■ EXERCISE DIRECTIONS
How many lines of the data include the string "rather"? State the number and nothing else.

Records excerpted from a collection
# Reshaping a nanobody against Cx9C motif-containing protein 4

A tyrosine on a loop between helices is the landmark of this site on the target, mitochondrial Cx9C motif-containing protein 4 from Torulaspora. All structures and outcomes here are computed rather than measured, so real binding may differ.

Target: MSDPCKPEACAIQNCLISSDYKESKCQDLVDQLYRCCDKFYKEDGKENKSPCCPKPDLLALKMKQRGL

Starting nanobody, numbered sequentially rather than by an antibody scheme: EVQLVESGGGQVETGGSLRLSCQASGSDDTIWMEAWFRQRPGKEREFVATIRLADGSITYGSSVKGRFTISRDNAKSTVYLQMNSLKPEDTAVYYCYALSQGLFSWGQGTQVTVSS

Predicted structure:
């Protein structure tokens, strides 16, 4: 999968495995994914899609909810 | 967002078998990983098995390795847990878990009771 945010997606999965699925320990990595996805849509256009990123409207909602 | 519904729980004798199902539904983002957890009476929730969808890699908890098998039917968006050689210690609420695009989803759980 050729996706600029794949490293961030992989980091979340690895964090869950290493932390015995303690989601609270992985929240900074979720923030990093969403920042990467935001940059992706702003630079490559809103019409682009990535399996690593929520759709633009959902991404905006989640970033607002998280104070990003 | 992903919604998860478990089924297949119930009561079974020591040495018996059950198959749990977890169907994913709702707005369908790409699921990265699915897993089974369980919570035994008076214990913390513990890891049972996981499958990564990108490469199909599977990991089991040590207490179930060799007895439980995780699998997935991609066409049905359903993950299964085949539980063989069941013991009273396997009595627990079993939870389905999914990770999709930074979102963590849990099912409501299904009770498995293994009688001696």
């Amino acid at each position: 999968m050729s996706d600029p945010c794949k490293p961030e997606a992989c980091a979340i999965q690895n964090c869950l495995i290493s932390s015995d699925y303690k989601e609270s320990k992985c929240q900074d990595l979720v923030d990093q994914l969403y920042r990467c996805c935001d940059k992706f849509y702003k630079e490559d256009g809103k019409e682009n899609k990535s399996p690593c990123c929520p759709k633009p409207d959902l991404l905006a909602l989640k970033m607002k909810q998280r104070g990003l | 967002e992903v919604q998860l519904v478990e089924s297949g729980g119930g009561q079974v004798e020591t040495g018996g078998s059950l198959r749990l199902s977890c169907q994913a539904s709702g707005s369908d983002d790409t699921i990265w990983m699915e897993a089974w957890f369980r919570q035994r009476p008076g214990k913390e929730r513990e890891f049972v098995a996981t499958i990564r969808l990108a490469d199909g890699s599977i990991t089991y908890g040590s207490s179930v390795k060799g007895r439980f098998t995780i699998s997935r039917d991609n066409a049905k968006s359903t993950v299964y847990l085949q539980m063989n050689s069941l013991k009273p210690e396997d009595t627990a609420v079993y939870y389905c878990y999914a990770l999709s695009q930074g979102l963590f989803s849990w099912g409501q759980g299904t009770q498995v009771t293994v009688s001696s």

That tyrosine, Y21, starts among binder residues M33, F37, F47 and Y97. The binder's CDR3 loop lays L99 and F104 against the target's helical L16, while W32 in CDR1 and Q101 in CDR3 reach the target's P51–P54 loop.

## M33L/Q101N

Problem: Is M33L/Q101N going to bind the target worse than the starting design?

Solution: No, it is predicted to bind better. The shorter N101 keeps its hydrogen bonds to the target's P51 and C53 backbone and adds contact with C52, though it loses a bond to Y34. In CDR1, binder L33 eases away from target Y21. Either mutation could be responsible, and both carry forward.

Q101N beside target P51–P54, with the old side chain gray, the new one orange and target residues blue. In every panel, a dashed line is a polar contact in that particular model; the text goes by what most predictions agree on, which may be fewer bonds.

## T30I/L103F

■ YOUR RESPONSE
2